现在King醒来的时间越来越长,也就代表主人格的消失。
许久的沉默在这间小小的屋子里。
直到一个人的进来。
年挚靠在门边看着里面凝滞的气氛,笑了:“这生离死别的氛围,让人害怕。”
阿晓示意周义赶紧起来,将桌子边的位置让给年医生。
周义不情不愿的抬起屁股,抱着薯片坐到了慕灰身边。
几个人看着他,神色都颇为冷淡。
King笑了:“坐吧,跟我还客气什么。”
年挚顶着众人视线毫无压力的坐了下来。
开口道:“当初这个治疗方案可不是这样的,你擅自更改这样好吗?”
King的手指在桌子上敲打着节奏:“现在这样不好吗?”
年挚:“挺好,把我这个心理医生兄弟也排除在外!”
“没有,这不是叫你来了。”他笑的痞坏。
年挚叹口气:“这样不好,我说了不能操之过急。”
“按部就班,Otis就死了,彻底消失。
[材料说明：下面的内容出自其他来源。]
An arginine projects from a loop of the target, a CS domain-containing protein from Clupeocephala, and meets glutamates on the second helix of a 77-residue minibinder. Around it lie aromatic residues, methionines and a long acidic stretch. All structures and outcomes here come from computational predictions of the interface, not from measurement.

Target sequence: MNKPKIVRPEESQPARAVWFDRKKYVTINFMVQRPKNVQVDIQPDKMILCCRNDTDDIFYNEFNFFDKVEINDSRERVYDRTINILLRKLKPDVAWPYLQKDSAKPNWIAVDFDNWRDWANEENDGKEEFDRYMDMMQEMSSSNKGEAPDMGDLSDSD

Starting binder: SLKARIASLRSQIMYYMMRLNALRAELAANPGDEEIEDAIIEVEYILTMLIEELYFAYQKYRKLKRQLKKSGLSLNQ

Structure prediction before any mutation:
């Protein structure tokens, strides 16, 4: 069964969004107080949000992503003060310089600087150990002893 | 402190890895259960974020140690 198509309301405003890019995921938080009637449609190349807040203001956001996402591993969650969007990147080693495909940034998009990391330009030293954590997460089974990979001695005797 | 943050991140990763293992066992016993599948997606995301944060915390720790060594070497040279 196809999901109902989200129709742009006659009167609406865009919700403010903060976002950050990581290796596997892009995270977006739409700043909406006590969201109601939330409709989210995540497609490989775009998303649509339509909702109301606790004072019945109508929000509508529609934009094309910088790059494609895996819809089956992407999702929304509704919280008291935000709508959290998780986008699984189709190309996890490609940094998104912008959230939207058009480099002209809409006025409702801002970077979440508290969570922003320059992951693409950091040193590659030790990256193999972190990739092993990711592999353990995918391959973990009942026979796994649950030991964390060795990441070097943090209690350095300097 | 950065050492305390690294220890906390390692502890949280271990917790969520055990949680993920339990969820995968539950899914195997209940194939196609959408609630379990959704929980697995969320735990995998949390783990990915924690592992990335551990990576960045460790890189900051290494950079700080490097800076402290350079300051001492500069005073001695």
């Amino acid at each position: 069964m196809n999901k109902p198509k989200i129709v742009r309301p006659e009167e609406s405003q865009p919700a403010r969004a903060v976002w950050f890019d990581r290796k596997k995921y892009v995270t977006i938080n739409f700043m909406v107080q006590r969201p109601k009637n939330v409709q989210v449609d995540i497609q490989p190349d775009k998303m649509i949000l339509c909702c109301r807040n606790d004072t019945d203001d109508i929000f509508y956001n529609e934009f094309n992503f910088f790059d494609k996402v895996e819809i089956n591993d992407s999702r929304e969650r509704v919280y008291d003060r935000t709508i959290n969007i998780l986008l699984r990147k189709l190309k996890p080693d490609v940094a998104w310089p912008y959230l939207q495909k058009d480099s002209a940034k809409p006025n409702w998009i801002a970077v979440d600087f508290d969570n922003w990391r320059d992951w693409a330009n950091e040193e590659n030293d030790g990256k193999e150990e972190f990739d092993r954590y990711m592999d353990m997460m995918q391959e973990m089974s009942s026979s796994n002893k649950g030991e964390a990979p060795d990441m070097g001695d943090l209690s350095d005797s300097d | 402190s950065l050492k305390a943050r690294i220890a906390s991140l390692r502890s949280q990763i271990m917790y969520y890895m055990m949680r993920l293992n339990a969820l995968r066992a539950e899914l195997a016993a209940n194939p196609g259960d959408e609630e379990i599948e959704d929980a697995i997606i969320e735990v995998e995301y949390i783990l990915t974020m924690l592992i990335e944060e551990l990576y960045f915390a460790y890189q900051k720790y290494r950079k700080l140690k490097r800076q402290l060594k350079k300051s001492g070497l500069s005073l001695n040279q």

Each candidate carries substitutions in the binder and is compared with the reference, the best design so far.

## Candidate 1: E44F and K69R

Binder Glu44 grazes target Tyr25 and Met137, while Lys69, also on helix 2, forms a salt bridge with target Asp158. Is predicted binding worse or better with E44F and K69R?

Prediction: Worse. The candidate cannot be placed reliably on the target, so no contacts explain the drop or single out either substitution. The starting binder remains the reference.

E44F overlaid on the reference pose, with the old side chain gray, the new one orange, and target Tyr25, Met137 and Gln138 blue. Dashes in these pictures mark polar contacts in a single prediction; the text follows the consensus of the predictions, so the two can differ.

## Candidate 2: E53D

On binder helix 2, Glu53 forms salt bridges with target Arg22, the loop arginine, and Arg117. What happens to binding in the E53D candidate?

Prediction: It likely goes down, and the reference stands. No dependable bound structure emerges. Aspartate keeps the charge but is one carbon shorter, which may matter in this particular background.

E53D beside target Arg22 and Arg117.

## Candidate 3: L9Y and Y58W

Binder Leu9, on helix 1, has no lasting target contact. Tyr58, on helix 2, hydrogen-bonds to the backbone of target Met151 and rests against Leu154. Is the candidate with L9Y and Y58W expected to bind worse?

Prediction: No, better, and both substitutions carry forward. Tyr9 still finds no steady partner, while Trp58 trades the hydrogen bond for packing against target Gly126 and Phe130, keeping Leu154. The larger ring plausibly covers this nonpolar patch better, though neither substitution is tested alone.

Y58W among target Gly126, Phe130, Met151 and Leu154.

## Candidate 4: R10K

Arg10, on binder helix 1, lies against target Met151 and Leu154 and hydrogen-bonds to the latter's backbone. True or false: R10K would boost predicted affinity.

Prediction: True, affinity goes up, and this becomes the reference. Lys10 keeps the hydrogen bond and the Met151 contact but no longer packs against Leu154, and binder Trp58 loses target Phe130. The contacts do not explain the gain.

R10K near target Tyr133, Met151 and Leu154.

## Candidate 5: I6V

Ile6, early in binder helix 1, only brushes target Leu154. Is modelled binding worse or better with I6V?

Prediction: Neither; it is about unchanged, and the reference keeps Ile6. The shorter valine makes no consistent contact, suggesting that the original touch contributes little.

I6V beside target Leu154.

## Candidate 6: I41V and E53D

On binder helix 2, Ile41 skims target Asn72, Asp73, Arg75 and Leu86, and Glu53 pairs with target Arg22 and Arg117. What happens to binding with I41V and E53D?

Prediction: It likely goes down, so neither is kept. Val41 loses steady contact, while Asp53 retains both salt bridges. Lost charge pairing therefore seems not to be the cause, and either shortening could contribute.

”他冷声说道。
年挚:“那你想怎么样?”
他低头垂眸道:“我们的记忆我已经强制打开了,要让Otis面对现实。”
“他都知道了。”
King笑的不可自抑,心道弟弟长大了要造反,难道哥哥还放任他,于是说道:“熊孩子不听话,打一顿就好了。”
“他是主,我是副,主次分明,这些年也够了。”
年挚抿了抿唇,开口:“他的心结你知道的!”
“人我已经让阿晓弄来了。”他淡定的说道,“现在就在地下室里。”
年挚不可置信:“她你绑来了?”
“嗯,心结解开就好了。”他沉声道,“要在下周再一次进入催眠之前解开。”
“你知道Otis的目的了?”年挚问道。
他勾勾唇笑了:“他想让我彻底体会一次心动,然后再消失。”
年挚摇头道:“Otis人呢?”
席未楼低垂下视线,再开口,声音就平和了一些,抬手揉揉自己的鼻梁:“在呢。”
这是所有人第一次看到两个人格同时出现。